For 33% of surveyed Ukrainians, successful European integration will be evident in better transport infrastructure such as renovated roads along with safe and comfortable public transportation. One could argue that better roads are not really a true indicator of European integration because good roads also exist in places like Belarus, a country with no ambitions to join the EU. Nevertheless, many Ukrainians traditionally associate good transport infrastructure precisely with the EU.
A similar number of those surveyed said that successful European integration means new jobs and foreign investors based in their towns. This is another clear message to the Ukrainian government on the need to improve the business climate in Ukraine. It is also a reminder for foreign investors that international companies in Ukraine’s regions are not merely businesses but also represent meaningful signals for ordinary people that Ukraine is moving closer towards the rest of Europe.
Amongst the key obstacles to European integration at the oblast level, Ukrainians named bribery among local officials and a lack of budget funding (37% each). The most unexpected responses, at least for me personally, were regarding the desired level of closeness between Ukraine and the European Union. Despite being the stated strategic goal of Ukrainian diplomacy, it turns out that full membership of the European Union only really matters to about 33% of Ukrainians. However, this was also the most popular choice.
The next most popular choice was free trade without any restrictions. The top three responses wrapped up with “the current level is fine.” This suggests that Ukrainians do not have particularly rose-tinted glasses when it comes to Ukraine’s potential future membership in the EU. On the contrary, they appear to be quite realistic about Ukraine’s chances of eventually gaining member state status, or at least this is one of the explanation for their responses.
Another explanation could be growing disappointment over Ukraine’s European integration process in general. Despite the fact that 50% Ukrainians still support Ukraine’s European choice, the number of those who support the “neither EU nor Eurasian Union with Russia” option is rising and now stands at around 30%. Ukraine’s politicians have undoubtedly made their own contribution to undermining the appeal of European integration and the increase in support for a more neutral path. The current government has aided this process by failing to deliver on key reforms that might bring noticeable improvements to people’s everyday lives. Since the public tends to associate the current government directly with the EU vector, disappointment in their actions inevitably leads to disappointment in the country’s European choice.
Perhaps predictably, we are now seeing populist politicians from the opposition camp actively promoting the idea that the EU does not want Ukraine.

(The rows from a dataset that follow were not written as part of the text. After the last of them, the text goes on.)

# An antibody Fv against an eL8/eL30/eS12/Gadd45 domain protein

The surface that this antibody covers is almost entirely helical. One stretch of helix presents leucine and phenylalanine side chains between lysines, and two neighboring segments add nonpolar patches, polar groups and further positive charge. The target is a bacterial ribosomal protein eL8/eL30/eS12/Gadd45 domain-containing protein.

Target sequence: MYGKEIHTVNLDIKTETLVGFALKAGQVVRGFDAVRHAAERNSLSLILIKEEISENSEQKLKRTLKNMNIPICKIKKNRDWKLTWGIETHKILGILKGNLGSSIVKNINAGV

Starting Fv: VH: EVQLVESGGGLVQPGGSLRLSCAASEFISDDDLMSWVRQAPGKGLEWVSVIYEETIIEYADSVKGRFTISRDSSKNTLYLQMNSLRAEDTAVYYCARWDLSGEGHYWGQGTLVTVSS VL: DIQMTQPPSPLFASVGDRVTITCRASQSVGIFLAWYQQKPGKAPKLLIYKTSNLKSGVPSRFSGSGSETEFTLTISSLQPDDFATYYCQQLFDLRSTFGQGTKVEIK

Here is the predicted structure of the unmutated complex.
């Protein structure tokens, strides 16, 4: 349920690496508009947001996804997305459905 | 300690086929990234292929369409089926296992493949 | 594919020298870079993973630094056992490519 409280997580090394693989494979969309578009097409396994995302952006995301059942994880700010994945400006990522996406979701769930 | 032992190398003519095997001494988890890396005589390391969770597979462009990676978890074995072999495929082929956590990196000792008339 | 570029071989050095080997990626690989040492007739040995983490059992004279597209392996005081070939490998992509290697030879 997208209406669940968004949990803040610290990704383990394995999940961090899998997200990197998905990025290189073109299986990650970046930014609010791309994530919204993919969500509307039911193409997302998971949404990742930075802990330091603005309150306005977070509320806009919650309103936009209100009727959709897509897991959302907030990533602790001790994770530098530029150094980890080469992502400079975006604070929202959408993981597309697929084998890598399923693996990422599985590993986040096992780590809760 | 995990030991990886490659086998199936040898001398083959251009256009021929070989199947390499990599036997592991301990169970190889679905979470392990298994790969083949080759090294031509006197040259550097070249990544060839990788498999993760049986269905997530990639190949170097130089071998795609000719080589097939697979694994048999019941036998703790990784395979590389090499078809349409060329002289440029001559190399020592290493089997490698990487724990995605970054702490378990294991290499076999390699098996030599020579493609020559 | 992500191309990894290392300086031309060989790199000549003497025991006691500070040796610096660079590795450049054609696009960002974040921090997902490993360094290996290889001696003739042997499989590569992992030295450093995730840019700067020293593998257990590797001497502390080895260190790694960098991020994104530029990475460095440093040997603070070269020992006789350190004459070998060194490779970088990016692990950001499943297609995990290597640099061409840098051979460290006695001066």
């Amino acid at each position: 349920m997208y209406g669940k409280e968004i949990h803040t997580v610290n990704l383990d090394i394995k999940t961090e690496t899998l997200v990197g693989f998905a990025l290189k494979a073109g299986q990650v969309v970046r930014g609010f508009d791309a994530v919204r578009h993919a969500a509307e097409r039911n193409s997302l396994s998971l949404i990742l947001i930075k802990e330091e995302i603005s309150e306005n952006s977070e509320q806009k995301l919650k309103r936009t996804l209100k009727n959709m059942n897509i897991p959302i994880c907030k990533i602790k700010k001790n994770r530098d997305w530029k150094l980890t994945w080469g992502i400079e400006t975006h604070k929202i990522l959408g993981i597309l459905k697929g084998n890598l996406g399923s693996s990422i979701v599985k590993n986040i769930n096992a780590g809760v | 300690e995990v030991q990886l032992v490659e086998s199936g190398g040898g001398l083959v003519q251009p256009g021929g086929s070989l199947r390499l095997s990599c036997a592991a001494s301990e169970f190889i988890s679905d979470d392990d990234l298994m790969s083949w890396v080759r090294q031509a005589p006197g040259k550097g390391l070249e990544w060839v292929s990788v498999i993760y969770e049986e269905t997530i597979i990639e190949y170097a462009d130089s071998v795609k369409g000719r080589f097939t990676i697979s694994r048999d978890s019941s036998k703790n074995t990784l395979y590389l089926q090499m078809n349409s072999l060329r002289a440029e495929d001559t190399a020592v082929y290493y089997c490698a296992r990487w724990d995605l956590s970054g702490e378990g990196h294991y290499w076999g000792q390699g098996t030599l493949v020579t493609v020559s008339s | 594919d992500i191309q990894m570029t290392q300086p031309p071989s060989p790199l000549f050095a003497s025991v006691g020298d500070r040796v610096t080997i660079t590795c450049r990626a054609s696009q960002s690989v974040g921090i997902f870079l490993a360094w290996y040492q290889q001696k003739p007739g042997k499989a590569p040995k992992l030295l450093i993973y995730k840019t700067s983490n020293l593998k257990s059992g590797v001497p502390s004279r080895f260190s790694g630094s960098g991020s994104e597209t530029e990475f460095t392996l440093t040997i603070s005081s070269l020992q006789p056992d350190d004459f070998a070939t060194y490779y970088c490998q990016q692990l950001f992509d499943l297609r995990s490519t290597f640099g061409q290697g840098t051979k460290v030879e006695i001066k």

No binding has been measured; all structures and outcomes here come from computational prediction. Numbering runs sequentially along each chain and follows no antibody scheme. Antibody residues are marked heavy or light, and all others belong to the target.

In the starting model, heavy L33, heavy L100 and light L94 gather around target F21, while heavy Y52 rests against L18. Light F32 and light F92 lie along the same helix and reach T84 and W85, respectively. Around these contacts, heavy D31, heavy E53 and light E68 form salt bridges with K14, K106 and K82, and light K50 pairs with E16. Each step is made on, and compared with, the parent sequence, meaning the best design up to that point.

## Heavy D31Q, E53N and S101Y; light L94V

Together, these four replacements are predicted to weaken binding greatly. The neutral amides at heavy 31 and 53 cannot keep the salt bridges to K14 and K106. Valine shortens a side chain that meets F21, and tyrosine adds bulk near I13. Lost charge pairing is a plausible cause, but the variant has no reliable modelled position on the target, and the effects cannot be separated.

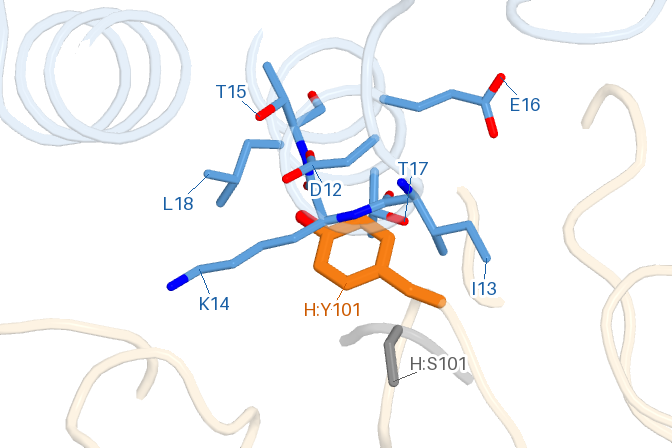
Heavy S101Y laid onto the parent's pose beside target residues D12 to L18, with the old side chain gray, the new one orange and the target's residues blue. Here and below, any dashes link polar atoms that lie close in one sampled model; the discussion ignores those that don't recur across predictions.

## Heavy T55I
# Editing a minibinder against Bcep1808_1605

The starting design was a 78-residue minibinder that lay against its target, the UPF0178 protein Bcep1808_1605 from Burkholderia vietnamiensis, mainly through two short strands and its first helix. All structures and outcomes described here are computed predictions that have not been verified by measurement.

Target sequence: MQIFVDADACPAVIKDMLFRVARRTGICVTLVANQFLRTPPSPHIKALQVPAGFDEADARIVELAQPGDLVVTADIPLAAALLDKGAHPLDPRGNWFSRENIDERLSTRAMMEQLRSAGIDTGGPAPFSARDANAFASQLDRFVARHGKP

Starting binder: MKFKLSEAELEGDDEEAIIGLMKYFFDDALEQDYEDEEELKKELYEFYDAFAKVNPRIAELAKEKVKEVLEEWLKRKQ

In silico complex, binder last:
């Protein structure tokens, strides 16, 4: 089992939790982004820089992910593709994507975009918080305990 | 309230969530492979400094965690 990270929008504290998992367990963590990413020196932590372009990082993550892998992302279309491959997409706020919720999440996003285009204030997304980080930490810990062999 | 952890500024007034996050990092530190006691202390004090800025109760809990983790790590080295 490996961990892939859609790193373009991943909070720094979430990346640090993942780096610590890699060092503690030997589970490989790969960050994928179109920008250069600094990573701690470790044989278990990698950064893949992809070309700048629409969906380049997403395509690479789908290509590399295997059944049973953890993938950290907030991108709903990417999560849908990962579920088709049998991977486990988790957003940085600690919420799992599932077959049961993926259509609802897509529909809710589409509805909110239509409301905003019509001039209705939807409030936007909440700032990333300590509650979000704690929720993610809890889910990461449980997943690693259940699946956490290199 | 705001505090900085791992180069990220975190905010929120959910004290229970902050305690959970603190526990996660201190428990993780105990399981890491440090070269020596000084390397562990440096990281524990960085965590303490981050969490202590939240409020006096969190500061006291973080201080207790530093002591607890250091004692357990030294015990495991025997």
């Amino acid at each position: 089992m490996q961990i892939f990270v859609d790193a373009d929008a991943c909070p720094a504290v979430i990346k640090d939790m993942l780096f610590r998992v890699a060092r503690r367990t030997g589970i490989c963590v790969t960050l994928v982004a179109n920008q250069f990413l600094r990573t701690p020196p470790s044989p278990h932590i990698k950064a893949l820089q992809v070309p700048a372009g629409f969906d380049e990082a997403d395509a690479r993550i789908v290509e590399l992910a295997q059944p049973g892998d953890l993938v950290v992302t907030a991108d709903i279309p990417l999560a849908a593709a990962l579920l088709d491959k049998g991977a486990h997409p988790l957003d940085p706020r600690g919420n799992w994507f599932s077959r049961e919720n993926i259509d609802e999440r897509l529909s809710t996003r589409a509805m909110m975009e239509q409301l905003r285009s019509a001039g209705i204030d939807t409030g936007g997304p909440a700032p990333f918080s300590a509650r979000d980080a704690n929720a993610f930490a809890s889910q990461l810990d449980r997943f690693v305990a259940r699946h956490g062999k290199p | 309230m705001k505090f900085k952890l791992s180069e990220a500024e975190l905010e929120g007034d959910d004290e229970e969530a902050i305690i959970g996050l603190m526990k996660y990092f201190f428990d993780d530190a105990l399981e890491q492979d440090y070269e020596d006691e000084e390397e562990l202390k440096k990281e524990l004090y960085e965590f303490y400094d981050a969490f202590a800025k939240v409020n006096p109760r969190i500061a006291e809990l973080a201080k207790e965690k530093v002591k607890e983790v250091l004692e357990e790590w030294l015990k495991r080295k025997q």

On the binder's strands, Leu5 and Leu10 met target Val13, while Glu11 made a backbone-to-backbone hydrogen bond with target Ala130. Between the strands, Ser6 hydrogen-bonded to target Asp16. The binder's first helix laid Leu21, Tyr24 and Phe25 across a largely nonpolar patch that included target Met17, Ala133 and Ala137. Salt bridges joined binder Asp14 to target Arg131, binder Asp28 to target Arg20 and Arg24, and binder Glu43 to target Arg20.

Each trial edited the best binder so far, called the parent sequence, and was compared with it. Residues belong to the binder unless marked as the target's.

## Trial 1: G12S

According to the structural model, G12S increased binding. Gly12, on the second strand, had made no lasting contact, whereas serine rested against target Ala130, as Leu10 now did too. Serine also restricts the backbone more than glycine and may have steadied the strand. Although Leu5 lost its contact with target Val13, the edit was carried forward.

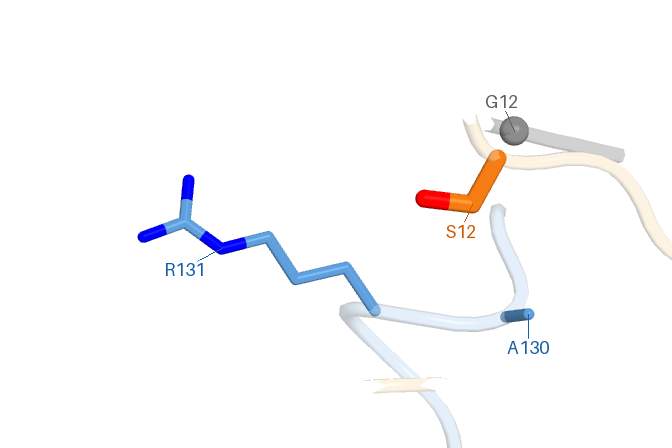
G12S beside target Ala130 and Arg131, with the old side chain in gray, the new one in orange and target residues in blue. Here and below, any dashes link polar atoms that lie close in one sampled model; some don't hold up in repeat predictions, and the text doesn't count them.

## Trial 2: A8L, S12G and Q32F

They argue that European integration has brought Ukrainians nothing but impoverishment and deteriorating living standards along with such unpopular results as increasing utilities prices and the devaluation of the national currency.
The good news is that only 14% of surveyed Ukrainians said that Ukraine should stop trying to draw closer to the EU altogether. Here, the regional factor was fairly significant and predictable. The desire for full EU membership was strongest in Ukraine’s western oblasts at 54.5%, while in eastern oblasts attitudes towards EU membership were worse than indifferent with support at just 13.2%. The largest proportion of Ukrainians who think Ukraine should abandon EU integration efforts entirely was among residents in the government-controlled parts of Ukraine’s eastern oblasts, where 25% backed an end to integration.
The debate over Ukraine’s European choice remains very much alive and the argument is clearly far from won. With presidential and parliamentary elections looming on the horizon, the task facing Ukrainian advocates of EU integration is clear. They must seek to explain to the electorate that while the results of Ukraine’s European choice are currently less than ideal, the alternatives remain far worse.